L'autonomia di Carlo Conti
Rispondendo alle sollecitazioni della stampa in merito alle etichette politiche, Carlo Conti ha chiarito con fermezza la sua posizione: «Io meloniano? No, sono un uomo libero». Una dichiarazione che blinda il Festival da ogni condizionamento, riaffermando la centralità dello spettacolo e della musica sopra ogni appartenenza.
Mercoledì: L'Ariston si tinge dei colori olimpici
Il Vicedirettore Intrattenimento Prime Time Rai, Claudio Fasulo, ha annunciato che la serata di mercoledì sarà un omaggio alle prossime Olimpiadi e Paralimpiadi di Milano Cortina 2026. Sul palco saliranno le leggende dello sport azzurro:
- Arianna Fontana, l'atleta più titolata della storia olimpica italiana;
- Francesca Lollobrigida e Lisa Vittozzi, simboli dell'eccellenza negli sport invernali;
- I campioni paralimpici Giacomo Bertagnolli (con Andrea Ravelli) e Giuliana Turra per il curling in carrozzina.
Il tributo a Pippo Baudo: «Il mio Festival è Baudiano»

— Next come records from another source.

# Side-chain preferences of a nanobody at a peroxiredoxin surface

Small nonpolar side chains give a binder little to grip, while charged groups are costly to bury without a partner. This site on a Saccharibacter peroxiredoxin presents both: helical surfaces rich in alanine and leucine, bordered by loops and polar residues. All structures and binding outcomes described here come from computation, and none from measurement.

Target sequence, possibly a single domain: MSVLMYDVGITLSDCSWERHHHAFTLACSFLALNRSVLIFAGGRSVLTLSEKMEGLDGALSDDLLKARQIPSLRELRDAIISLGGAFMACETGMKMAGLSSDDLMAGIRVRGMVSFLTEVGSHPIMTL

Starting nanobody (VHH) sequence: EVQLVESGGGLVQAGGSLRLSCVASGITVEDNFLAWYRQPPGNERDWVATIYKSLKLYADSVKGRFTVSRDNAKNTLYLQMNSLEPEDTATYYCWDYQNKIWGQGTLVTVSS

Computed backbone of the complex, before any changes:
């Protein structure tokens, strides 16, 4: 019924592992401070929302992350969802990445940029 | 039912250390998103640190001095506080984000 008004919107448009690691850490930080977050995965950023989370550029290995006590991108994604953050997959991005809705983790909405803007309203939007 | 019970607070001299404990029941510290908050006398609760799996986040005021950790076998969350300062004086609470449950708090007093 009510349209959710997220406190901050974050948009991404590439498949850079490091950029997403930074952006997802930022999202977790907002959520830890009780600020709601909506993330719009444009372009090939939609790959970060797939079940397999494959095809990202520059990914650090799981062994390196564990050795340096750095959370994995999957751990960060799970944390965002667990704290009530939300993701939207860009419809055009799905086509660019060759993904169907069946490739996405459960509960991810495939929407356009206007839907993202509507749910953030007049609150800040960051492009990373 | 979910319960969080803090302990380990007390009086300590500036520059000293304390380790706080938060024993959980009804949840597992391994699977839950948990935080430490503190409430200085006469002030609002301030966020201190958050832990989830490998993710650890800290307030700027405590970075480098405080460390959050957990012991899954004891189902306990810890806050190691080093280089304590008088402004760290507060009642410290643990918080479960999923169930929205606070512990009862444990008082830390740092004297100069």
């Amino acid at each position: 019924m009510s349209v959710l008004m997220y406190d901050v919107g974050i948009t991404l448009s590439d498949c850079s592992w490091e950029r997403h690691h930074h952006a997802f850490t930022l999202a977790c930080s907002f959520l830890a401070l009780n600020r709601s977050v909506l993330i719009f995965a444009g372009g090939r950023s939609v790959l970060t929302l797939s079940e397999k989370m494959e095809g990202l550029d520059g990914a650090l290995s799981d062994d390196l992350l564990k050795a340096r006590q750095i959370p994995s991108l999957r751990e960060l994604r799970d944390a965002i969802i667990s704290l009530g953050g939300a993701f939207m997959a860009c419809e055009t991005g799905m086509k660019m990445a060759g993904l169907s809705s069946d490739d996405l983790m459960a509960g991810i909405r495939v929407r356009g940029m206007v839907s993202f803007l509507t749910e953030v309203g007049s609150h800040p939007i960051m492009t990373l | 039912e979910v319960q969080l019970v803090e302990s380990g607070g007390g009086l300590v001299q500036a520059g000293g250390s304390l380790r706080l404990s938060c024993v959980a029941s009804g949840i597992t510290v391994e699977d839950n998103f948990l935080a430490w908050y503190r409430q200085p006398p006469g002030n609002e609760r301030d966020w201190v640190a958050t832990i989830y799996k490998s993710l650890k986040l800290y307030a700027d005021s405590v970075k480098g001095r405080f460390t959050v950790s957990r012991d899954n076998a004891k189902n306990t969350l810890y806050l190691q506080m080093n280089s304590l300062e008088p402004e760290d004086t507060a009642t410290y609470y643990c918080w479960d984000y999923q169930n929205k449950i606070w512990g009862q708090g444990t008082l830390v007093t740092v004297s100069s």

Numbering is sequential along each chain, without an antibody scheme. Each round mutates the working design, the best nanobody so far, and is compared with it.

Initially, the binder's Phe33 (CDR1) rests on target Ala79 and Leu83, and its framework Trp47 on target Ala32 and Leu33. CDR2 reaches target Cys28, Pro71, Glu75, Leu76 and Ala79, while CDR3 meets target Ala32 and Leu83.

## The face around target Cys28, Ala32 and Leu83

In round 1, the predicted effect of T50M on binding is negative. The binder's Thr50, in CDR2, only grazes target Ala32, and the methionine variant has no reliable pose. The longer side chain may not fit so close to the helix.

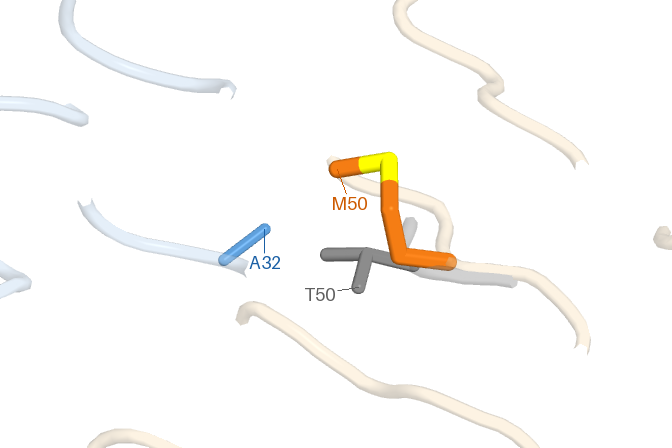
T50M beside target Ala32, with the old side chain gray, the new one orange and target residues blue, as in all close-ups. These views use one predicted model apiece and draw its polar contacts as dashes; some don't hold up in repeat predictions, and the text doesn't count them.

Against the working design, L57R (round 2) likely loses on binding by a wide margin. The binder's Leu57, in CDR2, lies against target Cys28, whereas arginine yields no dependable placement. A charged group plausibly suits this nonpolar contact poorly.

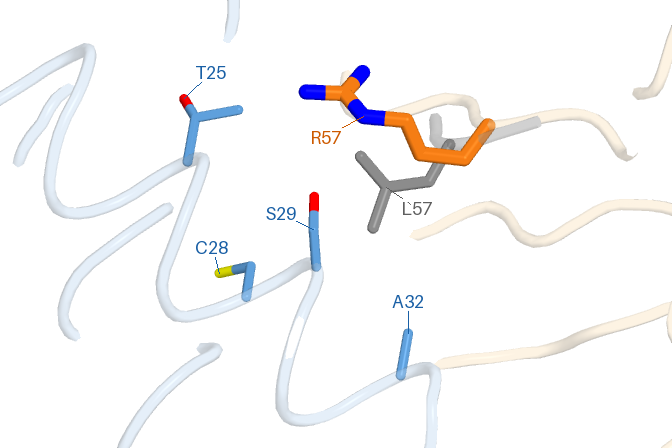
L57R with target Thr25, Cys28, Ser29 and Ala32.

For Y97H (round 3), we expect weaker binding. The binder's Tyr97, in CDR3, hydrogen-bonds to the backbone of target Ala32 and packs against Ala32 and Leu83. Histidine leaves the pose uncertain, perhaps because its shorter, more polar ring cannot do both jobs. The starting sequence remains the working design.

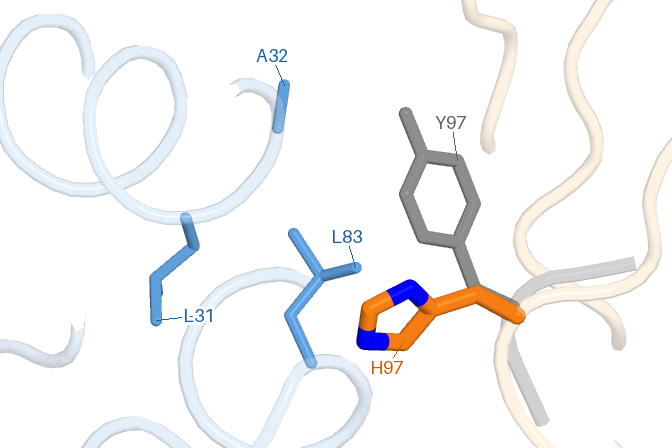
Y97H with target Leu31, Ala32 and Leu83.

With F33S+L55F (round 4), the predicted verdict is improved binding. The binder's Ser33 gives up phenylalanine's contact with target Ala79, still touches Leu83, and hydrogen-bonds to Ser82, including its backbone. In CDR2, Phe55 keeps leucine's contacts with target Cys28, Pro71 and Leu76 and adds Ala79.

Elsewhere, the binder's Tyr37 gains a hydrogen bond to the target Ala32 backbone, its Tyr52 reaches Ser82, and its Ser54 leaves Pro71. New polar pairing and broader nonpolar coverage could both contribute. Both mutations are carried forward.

Il momento di massima commozione è stato il ricordo di Pippo Baudo, scomparso lo scorso agosto. Conti ha annunciato che il Festival sarà interamente dedicato a lui: «È doveroso dedicarlo a Pippo, un maestro e un faro. Ho voluto intitolargli il camerino e ringrazio la famiglia Vacchino per avergli dedicato il quaderno dell’Ariston».
Anche Laura Pausini ha condiviso un retroscena privato: «Quando ero indecisa se accettare la co-conduzione, ho chiamato Pippo. Mi disse: 'Laura, sei pronta da un po', cosa aspetti?'. Sento la sua presenza forte qui con noi».
Sanremo: Una cittadinanza onoraria
Tra aneddoti e ricordi, Conti e Pausini hanno ribadito il legame viscerale con la città dei fiori. «Sia io che Amadeus ormai ci aspettiamo la cittadinanza onoraria», ha scherzato Conti, mentre Laura Pausini ha ricordato con tenerezza il suo debutto del 1993, sottolineando come l'Ariston sia per lei, a tutti gli effetti, una seconda casa.